Stored data
══════
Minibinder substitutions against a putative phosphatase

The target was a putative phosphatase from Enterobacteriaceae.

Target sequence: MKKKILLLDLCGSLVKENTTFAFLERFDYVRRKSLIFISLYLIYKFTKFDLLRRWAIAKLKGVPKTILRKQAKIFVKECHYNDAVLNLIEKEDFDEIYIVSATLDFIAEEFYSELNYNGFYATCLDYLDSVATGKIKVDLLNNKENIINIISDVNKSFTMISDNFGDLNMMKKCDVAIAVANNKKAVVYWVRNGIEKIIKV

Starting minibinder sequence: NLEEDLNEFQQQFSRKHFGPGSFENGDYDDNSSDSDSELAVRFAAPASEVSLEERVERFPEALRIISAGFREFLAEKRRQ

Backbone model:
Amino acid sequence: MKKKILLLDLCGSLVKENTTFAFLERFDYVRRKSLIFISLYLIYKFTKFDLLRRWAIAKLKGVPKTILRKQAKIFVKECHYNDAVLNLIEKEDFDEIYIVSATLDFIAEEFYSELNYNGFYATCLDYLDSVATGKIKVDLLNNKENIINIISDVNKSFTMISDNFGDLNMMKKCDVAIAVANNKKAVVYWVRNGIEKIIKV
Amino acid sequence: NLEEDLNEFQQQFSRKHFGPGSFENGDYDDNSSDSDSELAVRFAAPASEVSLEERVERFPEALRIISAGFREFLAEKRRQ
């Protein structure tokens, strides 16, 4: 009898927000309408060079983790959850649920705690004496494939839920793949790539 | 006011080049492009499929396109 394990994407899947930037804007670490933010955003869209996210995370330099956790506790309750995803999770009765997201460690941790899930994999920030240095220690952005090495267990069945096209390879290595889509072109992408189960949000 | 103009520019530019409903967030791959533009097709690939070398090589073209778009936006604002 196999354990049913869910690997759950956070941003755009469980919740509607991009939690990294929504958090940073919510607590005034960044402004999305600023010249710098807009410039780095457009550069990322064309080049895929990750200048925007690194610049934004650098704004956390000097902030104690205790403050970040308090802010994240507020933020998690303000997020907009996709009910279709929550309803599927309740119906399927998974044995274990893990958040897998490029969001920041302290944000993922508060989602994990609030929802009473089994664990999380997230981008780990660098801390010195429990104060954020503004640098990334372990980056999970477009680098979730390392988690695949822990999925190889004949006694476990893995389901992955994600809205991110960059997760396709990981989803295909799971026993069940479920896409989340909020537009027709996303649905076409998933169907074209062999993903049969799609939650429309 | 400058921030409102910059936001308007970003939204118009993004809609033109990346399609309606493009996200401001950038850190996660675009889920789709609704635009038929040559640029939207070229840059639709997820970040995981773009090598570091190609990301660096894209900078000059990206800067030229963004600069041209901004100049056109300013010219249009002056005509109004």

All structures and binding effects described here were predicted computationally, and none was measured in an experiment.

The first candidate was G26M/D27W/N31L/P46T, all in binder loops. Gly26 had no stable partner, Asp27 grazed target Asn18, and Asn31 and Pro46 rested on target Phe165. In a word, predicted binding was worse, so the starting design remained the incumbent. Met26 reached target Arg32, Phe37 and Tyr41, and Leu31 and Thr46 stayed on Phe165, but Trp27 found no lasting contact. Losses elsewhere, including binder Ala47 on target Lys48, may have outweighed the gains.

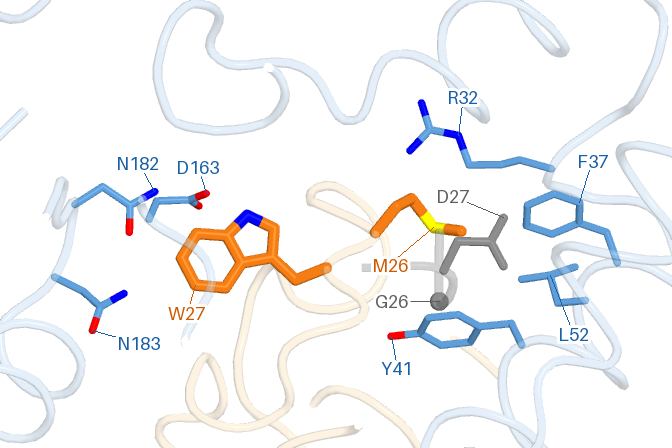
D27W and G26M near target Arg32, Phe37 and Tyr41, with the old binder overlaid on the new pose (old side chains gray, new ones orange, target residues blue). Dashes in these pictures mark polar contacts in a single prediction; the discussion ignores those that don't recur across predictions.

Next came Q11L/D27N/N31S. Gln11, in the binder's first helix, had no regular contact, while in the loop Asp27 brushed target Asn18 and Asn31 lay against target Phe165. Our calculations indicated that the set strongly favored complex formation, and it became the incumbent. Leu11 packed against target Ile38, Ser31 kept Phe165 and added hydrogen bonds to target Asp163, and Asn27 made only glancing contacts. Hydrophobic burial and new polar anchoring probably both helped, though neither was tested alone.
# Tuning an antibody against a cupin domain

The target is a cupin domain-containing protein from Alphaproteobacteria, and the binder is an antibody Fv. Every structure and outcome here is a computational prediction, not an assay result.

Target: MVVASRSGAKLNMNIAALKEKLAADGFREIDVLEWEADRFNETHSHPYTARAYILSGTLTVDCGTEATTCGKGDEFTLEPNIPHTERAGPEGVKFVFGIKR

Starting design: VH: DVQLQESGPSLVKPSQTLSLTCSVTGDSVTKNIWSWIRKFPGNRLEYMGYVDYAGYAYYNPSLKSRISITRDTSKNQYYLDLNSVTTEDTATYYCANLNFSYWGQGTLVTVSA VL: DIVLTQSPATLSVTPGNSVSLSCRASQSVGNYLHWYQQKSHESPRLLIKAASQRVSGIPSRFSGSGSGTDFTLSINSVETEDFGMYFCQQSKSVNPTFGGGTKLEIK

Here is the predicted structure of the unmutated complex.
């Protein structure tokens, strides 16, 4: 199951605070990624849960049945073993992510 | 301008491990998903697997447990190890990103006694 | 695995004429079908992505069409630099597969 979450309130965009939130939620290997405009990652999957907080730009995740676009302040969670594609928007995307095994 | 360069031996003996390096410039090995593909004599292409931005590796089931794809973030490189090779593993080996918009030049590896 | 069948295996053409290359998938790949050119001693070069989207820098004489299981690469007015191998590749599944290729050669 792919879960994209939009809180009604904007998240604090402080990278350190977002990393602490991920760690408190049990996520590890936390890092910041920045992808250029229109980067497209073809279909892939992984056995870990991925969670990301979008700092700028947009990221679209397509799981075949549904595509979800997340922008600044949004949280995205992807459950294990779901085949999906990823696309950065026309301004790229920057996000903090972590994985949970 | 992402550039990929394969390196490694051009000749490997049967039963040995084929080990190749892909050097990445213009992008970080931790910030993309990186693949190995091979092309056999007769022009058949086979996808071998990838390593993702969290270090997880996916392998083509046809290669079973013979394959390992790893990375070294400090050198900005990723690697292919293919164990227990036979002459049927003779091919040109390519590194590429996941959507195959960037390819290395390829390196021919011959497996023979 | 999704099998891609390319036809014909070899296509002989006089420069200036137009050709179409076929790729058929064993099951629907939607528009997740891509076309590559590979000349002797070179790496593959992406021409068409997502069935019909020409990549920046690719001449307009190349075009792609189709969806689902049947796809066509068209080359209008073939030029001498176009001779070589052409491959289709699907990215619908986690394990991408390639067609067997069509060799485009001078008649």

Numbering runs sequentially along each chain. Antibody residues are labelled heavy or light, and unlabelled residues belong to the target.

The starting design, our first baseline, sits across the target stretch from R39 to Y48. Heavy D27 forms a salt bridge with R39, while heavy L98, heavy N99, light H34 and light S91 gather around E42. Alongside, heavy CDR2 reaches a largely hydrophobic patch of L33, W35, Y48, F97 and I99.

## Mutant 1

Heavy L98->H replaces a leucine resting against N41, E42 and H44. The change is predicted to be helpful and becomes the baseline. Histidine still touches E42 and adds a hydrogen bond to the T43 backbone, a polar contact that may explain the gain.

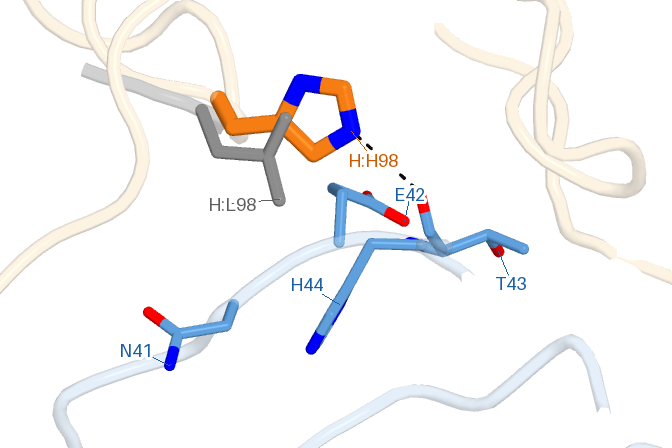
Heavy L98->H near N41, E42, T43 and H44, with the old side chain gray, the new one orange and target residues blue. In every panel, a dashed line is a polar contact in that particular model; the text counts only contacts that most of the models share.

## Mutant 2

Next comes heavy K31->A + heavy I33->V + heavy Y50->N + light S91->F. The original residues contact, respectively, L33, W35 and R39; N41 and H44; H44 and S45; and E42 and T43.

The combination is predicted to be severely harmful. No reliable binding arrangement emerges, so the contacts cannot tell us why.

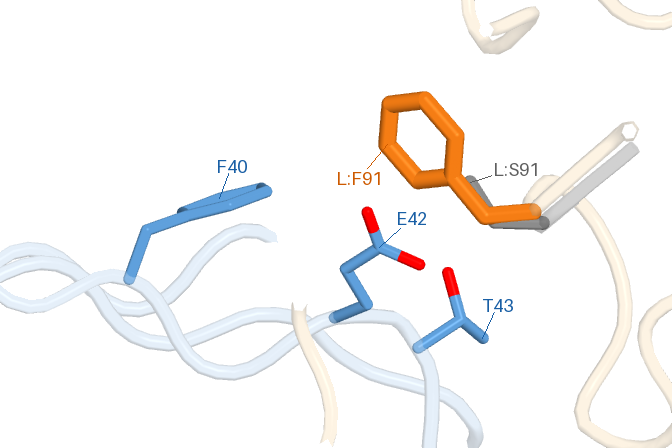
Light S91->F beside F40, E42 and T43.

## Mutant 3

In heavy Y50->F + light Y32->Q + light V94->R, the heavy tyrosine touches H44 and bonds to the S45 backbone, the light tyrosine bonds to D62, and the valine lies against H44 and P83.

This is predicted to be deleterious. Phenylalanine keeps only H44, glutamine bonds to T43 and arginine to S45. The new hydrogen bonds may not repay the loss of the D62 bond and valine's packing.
══════
__What to produce__
Every line above should be duplicated exactly; the pictures are to be left out.

__Written reply__
Minibinder substitutions against a putative phosphatase

The target was a putative phosphatase from Enterobacteriaceae.

Target sequence: MKKKILLLDLCGSLVKENTTFAFLERFDYVRRKSLIFISLYLIYKFTKFDLLRRWAIAKLKGVPKTILRKQAKIFVKECHYNDAVLNLIEKEDFDEIYIVSATLDFIAEEFYSELNYNGFYATCLDYLDSVATGKIKVDLLNNKENIINIISDVNKSFTMISDNFGDLNMMKKCDVAIAVANNKKAVVYWVRNGIEKIIKV

Starting minibinder sequence: NLEEDLNEFQQQFSRKHFGPGSFENGDYDDNSSDSDSELAVRFAAPASEVSLEERVERFPEALRIISAGFREFLAEKRRQ

Backbone model:
Amino acid sequence: MKKKILLLDLCGSLVKENTTFAFLERFDYVRRKSLIFISLYLIYKFTKFDLLRRWAIAKLKGVPKTILRKQAKIFVKECHYNDAVLNLIEKEDFDEIYIVSATLDFIAEEFYSELNYNGFYATCLDYLDSVATGKIKVDLLNNKENIINIISDVNKSFTMISDNFGDLNMMKKCDVAIAVANNKKAVVYWVRNGIEKIIKV
Amino acid sequence: NLEEDLNEFQQQFSRKHFGPGSFENGDYDDNSSDSDSELAVRFAAPASEVSLEERVERFPEALRIISAGFREFLAEKRRQ
């Protein structure tokens, strides 16, 4: 009898927000309408060079983790959850649920705690004496494939839920793949790539 | 006011080049492009499929396109 394990994407899947930037804007670490933010955003869209996210995370330099956790506790309750995803999770009765997201460690941790899930994999920030240095220690952005090495267990069945096209390879290595889509072109992408189960949000 | 103009520019530019409903967030791959533009097709690939070398090589073209778009936006604002 196999354990049913869910690997759950956070941003755009469980919740509607991009939690990294929504958090940073919510607590005034960044402004999305600023010249710098807009410039780095457009550069990322064309080049895929990750200048925007690194610049934004650098704004956390000097902030104690205790403050970040308090802010994240507020933020998690303000997020907009996709009910279709929550309803599927309740119906399927998974044995274990893990958040897998490029969001920041302290944000993922508060989602994990609030929802009473089994664990999380997230981008780990660098801390010195429990104060954020503004640098990334372990980056999970477009680098979730390392988690695949822990999925190889004949006694476990893995389901992955994600809205991110960059997760396709990981989803295909799971026993069940479920896409989340909020537009027709996303649905076409998933169907074209062999993903049969799609939650429309 | 400058921030409102910059936001308007970003939204118009993004809609033109990346399609309606493009996200401001950038850190996660675009889920789709609704635009038929040559640029939207070229840059639709997820970040995981773009090598570091190609990301660096894209900078000059990206800067030229963004600069041209901004100049056109300013010219249009002056005509109004």

All structures and binding effects described here were predicted computationally, and none was measured in an experiment.

The first candidate was G26M/D27W/N31L/P46T, all in binder loops. Gly26 had no stable partner, Asp27 grazed target Asn18, and Asn31 and Pro46 rested on target Phe165. In a word, predicted binding was worse, so the starting design remained the incumbent. Met26 reached target Arg32, Phe37 and Tyr41, and Leu31 and Thr46 stayed on Phe165, but Trp27 found no lasting contact. Losses elsewhere, including binder Ala47 on target Lys48, may have outweighed the gains.

D27W and G26M near target Arg32, Phe37 and Tyr41, with the old binder overlaid on the new pose (old side chains gray, new ones orange, target residues blue). Dashes in these pictures mark polar contacts in a single prediction; the discussion ignores those that don't recur across predictions.

Next came Q11L/D27N/N31S. Gln11, in the binder's first helix, had no regular contact, while in the loop Asp27 brushed target Asn18 and Asn31 lay against target Phe165. Our calculations indicated that the set strongly favored complex formation, and it became the incumbent. Leu11 packed against target Ile38, Ser31 kept Phe165 and added hydrogen bonds to target Asp163, and Asn27 made only glancing contacts. Hydrophobic burial and new polar anchoring probably both helped, though neither was tested alone.
# Tuning an antibody against a cupin domain

The target is a cupin domain-containing protein from Alphaproteobacteria, and the binder is an antibody Fv. Every structure and outcome here is a computational prediction, not an assay result.

Target: MVVASRSGAKLNMNIAALKEKLAADGFREIDVLEWEADRFNETHSHPYTARAYILSGTLTVDCGTEATTCGKGDEFTLEPNIPHTERAGPEGVKFVFGIKR

Starting design: VH: DVQLQESGPSLVKPSQTLSLTCSVTGDSVTKNIWSWIRKFPGNRLEYMGYVDYAGYAYYNPSLKSRISITRDTSKNQYYLDLNSVTTEDTATYYCANLNFSYWGQGTLVTVSA VL: DIVLTQSPATLSVTPGNSVSLSCRASQSVGNYLHWYQQKSHESPRLLIKAASQRVSGIPSRFSGSGSGTDFTLSINSVETEDFGMYFCQQSKSVNPTFGGGTKLEIK

Here is the predicted structure of the unmutated complex.
């Protein structure tokens, strides 16, 4: 199951605070990624849960049945073993992510 | 301008491990998903697997447990190890990103006694 | 695995004429079908992505069409630099597969 979450309130965009939130939620290997405009990652999957907080730009995740676009302040969670594609928007995307095994 | 360069031996003996390096410039090995593909004599292409931005590796089931794809973030490189090779593993080996918009030049590896 | 069948295996053409290359998938790949050119001693070069989207820098004489299981690469007015191998590749599944290729050669 792919879960994209939009809180009604904007998240604090402080990278350190977002990393602490991920760690408190049990996520590890936390890092910041920045992808250029229109980067497209073809279909892939992984056995870990991925969670990301979008700092700028947009990221679209397509799981075949549904595509979800997340922008600044949004949280995205992807459950294990779901085949999906990823696309950065026309301004790229920057996000903090972590994985949970 | 992402550039990929394969390196490694051009000749490997049967039963040995084929080990190749892909050097990445213009992008970080931790910030993309990186693949190995091979092309056999007769022009058949086979996808071998990838390593993702969290270090997880996916392998083509046809290669079973013979394959390992790893990375070294400090050198900005990723690697292919293919164990227990036979002459049927003779091919040109390519590194590429996941959507195959960037390819290395390829390196021919011959497996023979 | 999704099998891609390319036809014909070899296509002989006089420069200036137009050709179409076929790729058929064993099951629907939607528009997740891509076309590559590979000349002797070179790496593959992406021409068409997502069935019909020409990549920046690719001449307009190349075009792609189709969806689902049947796809066509068209080359209008073939030029001498176009001779070589052409491959289709699907990215619908986690394990991408390639067609067997069509060799485009001078008649």

Numbering runs sequentially along each chain. Antibody residues are labelled heavy or light, and unlabelled residues belong to the target.

The starting design, our first baseline, sits across the target stretch from R39 to Y48. Heavy D27 forms a salt bridge with R39, while heavy L98, heavy N99, light H34 and light S91 gather around E42. Alongside, heavy CDR2 reaches a largely hydrophobic patch of L33, W35, Y48, F97 and I99.

## Mutant 1

Heavy L98->H replaces a leucine resting against N41, E42 and H44. The change is predicted to be helpful and becomes the baseline. Histidine still touches E42 and adds a hydrogen bond to the T43 backbone, a polar contact that may explain the gain.

Heavy L98->H near N41, E42, T43 and H44, with the old side chain gray, the new one orange and target residues blue. In every panel, a dashed line is a polar contact in that particular model; the text counts only contacts that most of the models share.

## Mutant 2

Next comes heavy K31->A + heavy I33->V + heavy Y50->N + light S91->F. The original residues contact, respectively, L33, W35 and R39; N41 and H44; H44 and S45; and E42 and T43.

The combination is predicted to be severely harmful. No reliable binding arrangement emerges, so the contacts cannot tell us why.

Light S91->F beside F40, E42 and T43.

## Mutant 3

In heavy Y50->F + light Y32->Q + light V94->R, the heavy tyrosine touches H44 and bonds to the S45 backbone, the light tyrosine bonds to D62, and the valine lies against H44 and P83.

This is predicted to be deleterious. Phenylalanine keeps only H44, glutamine bonds to T43 and arginine to S45. The new hydrogen bonds may not repay the loss of the D62 bond and valine's packing.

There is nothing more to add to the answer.